## What you need to do:
Start at the line with "L:D30Q is shown" in the records below, stop at the line with "## The helix and the patch around Leu119", and return every line in that span exactly, the two end lines included.

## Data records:

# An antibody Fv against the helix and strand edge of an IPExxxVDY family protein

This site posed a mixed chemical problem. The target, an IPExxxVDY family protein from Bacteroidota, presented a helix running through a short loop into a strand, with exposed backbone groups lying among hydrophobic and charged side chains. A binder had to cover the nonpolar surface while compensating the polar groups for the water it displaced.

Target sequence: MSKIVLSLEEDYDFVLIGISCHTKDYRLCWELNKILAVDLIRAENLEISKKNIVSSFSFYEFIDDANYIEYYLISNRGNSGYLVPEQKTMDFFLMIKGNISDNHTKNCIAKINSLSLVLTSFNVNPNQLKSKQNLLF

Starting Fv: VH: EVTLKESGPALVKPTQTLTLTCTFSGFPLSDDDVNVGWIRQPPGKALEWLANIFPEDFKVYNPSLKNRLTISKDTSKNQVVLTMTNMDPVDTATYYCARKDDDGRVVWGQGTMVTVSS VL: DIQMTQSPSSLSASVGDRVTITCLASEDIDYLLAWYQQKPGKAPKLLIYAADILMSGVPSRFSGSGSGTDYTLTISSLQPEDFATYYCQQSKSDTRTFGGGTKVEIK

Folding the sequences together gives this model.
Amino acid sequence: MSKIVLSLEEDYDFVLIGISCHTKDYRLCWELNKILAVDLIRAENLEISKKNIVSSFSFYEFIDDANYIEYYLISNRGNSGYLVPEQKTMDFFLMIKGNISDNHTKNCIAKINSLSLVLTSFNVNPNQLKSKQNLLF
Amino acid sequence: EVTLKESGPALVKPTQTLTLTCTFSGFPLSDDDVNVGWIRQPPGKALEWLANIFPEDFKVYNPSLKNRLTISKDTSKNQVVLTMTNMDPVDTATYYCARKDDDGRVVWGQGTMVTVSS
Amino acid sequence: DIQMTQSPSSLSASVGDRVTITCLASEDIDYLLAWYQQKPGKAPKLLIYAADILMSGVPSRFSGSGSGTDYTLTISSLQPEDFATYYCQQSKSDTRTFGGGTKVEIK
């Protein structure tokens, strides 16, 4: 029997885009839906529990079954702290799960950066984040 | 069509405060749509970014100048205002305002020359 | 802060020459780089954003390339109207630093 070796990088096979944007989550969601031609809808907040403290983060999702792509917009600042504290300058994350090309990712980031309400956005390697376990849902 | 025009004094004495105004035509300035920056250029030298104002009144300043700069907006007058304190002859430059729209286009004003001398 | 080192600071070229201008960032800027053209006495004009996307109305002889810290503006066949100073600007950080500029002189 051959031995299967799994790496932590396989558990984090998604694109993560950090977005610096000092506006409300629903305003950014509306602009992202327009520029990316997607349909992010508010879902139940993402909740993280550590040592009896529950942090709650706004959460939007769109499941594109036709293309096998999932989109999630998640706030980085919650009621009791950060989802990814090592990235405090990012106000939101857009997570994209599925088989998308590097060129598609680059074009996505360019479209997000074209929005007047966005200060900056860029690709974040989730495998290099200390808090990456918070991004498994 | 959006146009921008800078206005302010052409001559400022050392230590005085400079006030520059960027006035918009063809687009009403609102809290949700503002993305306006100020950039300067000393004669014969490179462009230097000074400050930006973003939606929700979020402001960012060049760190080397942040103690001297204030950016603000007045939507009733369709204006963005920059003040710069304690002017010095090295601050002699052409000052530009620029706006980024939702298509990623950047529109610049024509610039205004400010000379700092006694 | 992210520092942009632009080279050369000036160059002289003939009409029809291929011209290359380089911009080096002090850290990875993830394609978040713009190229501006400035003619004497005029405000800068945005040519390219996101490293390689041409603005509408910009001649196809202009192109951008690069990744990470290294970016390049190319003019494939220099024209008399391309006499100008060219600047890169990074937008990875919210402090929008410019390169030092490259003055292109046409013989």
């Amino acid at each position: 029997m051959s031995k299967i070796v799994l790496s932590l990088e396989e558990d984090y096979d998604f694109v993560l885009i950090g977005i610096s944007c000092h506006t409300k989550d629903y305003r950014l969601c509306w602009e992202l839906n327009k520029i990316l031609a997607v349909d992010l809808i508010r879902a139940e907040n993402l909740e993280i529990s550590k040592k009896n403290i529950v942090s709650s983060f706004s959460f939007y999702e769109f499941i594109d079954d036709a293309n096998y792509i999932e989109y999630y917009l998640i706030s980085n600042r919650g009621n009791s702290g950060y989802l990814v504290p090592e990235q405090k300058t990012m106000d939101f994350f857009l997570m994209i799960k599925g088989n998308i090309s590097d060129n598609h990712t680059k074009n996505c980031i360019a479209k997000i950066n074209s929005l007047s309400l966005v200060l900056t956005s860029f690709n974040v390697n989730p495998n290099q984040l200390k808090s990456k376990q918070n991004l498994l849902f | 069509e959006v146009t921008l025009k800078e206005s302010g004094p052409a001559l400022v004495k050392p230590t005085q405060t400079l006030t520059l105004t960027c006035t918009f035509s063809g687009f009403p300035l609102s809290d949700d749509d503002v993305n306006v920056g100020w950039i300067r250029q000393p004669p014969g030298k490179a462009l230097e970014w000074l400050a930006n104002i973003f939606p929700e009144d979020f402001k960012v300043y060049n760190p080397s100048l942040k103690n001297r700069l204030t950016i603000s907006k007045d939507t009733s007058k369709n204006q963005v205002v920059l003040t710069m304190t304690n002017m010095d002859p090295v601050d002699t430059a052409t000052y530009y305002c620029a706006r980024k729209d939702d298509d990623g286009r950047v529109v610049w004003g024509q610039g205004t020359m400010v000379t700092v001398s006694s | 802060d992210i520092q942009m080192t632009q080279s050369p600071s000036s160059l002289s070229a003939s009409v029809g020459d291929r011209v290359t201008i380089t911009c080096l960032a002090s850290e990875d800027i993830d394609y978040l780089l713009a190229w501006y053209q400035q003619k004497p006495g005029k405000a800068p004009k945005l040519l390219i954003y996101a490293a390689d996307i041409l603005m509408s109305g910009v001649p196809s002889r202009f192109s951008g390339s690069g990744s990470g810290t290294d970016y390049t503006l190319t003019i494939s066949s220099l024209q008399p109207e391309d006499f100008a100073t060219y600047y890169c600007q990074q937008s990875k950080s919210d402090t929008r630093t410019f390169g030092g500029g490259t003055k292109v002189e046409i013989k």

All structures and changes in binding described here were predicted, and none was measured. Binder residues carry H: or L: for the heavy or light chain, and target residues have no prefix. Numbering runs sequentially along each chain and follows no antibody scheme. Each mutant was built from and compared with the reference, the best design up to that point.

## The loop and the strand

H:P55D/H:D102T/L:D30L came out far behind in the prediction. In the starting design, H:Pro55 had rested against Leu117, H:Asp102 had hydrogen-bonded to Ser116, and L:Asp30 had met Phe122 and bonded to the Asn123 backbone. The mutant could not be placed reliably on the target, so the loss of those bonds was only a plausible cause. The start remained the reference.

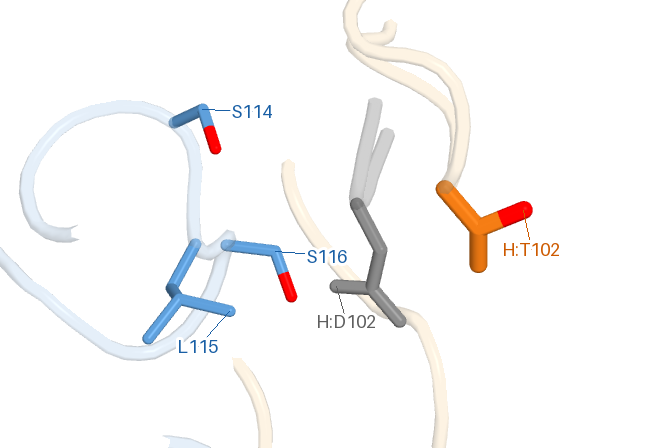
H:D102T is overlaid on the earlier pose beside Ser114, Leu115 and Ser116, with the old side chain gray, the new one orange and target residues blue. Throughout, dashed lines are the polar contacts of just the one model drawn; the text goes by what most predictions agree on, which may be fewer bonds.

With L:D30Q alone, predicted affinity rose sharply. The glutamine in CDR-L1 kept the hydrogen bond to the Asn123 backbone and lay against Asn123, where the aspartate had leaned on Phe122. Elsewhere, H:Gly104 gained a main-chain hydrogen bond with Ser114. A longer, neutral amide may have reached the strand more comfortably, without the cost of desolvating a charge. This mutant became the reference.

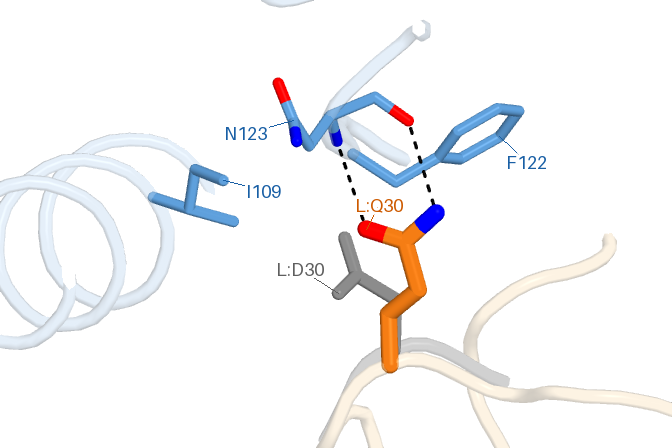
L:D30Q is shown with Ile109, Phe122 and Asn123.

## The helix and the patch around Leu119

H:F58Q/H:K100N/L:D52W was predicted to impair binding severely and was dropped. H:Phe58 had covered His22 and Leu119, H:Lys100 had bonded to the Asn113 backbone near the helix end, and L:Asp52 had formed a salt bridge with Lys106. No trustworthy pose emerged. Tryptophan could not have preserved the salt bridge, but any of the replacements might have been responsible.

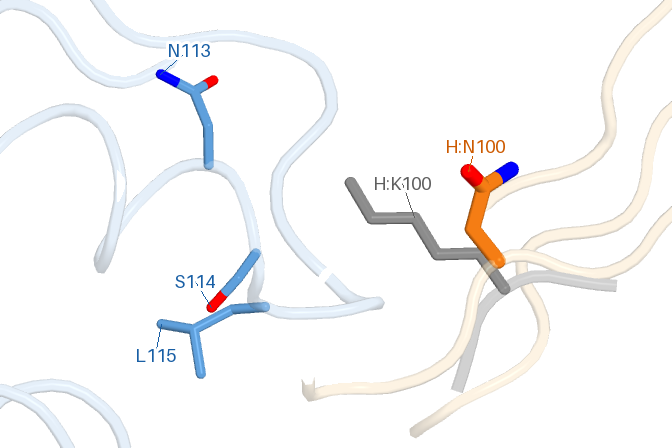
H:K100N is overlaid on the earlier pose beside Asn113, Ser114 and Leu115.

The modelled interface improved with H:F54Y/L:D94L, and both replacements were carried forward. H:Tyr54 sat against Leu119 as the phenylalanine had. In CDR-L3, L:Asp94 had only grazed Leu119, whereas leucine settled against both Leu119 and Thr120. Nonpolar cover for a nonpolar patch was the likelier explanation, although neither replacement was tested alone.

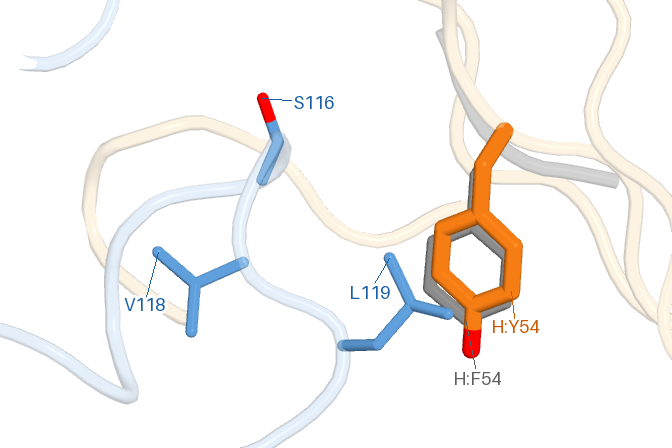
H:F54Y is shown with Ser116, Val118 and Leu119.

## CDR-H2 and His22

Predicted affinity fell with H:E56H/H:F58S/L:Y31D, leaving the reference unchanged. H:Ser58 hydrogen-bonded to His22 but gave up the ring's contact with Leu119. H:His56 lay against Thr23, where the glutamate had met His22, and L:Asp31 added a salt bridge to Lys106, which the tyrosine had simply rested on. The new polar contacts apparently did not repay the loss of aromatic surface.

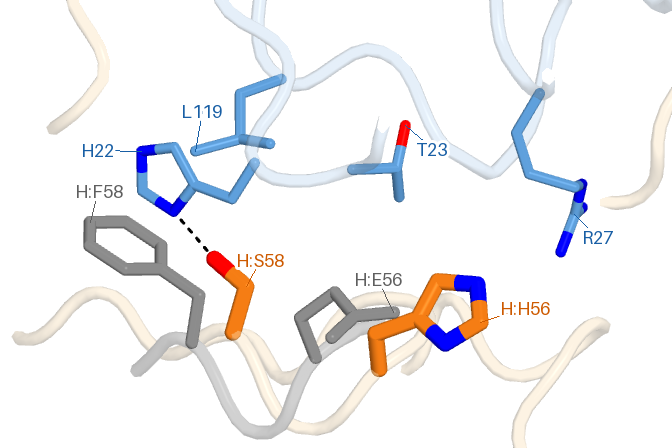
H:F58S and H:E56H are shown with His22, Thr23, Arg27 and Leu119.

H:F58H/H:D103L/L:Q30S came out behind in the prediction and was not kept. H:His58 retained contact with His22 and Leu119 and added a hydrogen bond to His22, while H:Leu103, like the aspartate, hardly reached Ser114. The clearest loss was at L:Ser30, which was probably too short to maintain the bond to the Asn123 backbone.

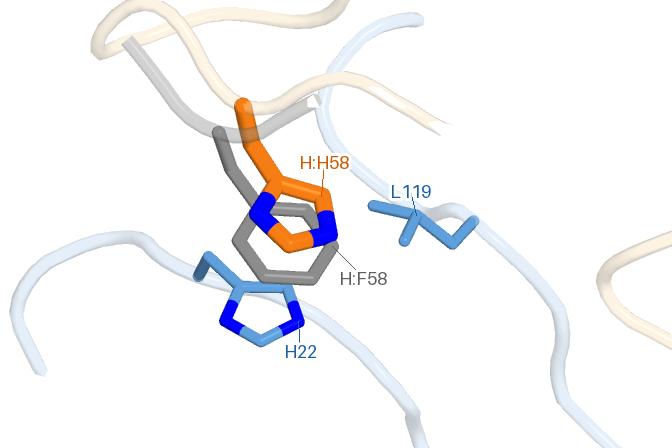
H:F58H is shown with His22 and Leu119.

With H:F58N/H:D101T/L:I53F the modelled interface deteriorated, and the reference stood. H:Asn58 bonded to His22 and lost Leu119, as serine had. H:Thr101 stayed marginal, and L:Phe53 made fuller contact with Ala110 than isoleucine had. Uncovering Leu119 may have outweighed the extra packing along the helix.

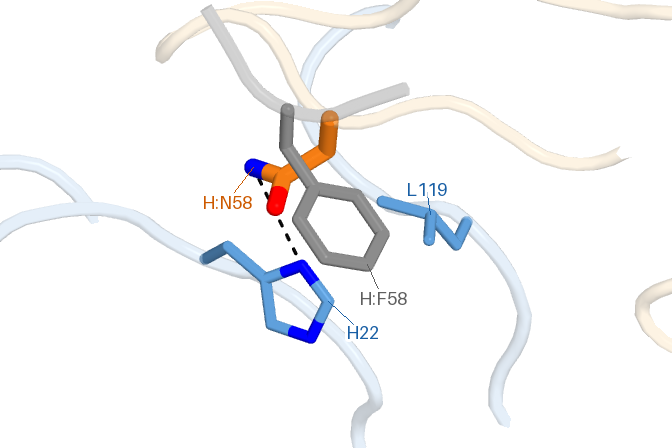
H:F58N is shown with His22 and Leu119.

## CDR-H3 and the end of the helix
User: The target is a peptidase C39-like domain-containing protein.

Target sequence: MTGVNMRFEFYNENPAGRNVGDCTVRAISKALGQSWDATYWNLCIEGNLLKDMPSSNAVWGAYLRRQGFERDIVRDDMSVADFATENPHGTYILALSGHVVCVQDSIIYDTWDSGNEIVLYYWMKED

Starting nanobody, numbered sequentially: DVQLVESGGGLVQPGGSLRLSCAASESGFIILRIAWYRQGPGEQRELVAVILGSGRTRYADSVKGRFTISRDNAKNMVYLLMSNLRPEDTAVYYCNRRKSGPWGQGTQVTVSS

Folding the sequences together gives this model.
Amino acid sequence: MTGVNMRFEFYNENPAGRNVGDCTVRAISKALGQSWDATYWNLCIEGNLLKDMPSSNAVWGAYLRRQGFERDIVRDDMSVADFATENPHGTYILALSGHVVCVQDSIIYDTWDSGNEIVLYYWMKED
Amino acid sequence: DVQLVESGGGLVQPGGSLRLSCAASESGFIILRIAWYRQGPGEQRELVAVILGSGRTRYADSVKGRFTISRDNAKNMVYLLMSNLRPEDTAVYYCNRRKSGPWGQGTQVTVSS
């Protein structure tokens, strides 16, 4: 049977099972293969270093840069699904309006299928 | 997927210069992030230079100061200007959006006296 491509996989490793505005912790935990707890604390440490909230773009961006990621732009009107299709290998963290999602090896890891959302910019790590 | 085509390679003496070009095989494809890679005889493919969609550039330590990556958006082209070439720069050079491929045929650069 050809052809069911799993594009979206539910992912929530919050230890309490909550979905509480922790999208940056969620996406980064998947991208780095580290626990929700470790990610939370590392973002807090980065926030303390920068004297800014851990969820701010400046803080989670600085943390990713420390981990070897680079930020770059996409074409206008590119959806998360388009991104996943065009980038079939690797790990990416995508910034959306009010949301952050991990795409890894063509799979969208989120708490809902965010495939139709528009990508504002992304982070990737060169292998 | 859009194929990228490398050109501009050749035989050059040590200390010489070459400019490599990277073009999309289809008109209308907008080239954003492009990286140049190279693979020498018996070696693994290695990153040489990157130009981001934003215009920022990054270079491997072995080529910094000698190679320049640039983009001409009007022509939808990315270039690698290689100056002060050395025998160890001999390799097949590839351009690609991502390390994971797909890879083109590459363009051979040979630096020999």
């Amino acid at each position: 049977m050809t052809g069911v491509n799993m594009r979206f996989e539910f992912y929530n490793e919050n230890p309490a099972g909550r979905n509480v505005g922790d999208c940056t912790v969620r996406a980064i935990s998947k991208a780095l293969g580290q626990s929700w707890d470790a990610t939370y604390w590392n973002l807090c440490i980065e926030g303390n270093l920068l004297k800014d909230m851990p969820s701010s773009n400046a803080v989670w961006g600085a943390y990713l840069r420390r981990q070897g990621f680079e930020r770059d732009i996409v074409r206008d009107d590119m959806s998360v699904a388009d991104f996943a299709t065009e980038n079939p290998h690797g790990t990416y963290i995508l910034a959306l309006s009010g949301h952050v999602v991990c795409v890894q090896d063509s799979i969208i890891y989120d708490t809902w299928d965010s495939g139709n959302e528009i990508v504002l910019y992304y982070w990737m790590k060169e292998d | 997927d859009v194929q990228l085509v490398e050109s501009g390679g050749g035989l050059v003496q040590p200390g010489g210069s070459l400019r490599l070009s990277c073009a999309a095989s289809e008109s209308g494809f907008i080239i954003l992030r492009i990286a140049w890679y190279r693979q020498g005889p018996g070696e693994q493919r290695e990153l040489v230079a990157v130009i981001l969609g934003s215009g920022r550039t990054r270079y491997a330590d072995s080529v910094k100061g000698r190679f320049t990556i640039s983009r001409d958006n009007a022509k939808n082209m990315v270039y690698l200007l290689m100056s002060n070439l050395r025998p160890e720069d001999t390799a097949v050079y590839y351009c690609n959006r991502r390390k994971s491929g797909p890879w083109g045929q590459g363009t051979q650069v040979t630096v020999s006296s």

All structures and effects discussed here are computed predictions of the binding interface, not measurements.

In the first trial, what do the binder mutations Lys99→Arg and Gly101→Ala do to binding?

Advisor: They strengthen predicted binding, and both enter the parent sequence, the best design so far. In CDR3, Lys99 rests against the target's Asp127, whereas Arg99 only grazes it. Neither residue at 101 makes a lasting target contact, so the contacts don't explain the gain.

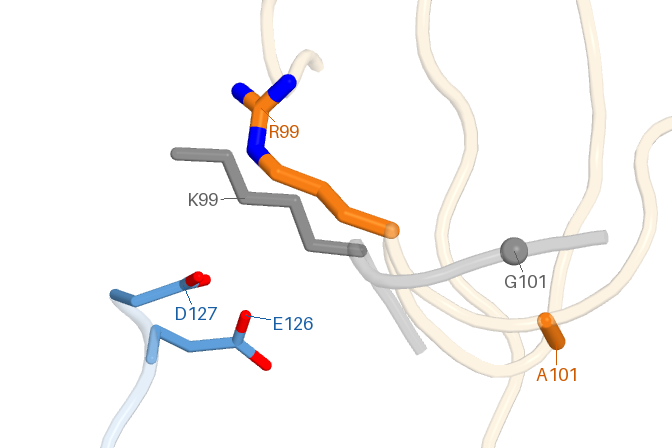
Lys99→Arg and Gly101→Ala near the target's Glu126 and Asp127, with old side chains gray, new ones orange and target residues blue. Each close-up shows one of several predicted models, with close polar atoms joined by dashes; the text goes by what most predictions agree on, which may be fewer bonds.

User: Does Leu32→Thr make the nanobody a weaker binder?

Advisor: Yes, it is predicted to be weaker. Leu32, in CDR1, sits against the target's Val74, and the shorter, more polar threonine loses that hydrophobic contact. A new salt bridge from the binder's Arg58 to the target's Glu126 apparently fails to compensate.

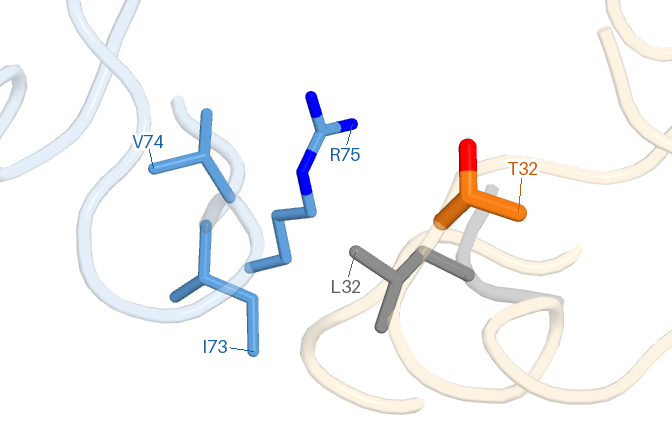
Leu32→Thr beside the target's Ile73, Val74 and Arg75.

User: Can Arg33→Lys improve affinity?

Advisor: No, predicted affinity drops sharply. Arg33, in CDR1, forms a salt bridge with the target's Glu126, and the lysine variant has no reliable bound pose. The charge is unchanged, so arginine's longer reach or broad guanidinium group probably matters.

## Answer below:
L:D30Q is shown with Ile109, Phe122 and Asn123.

## The helix and the patch around Leu119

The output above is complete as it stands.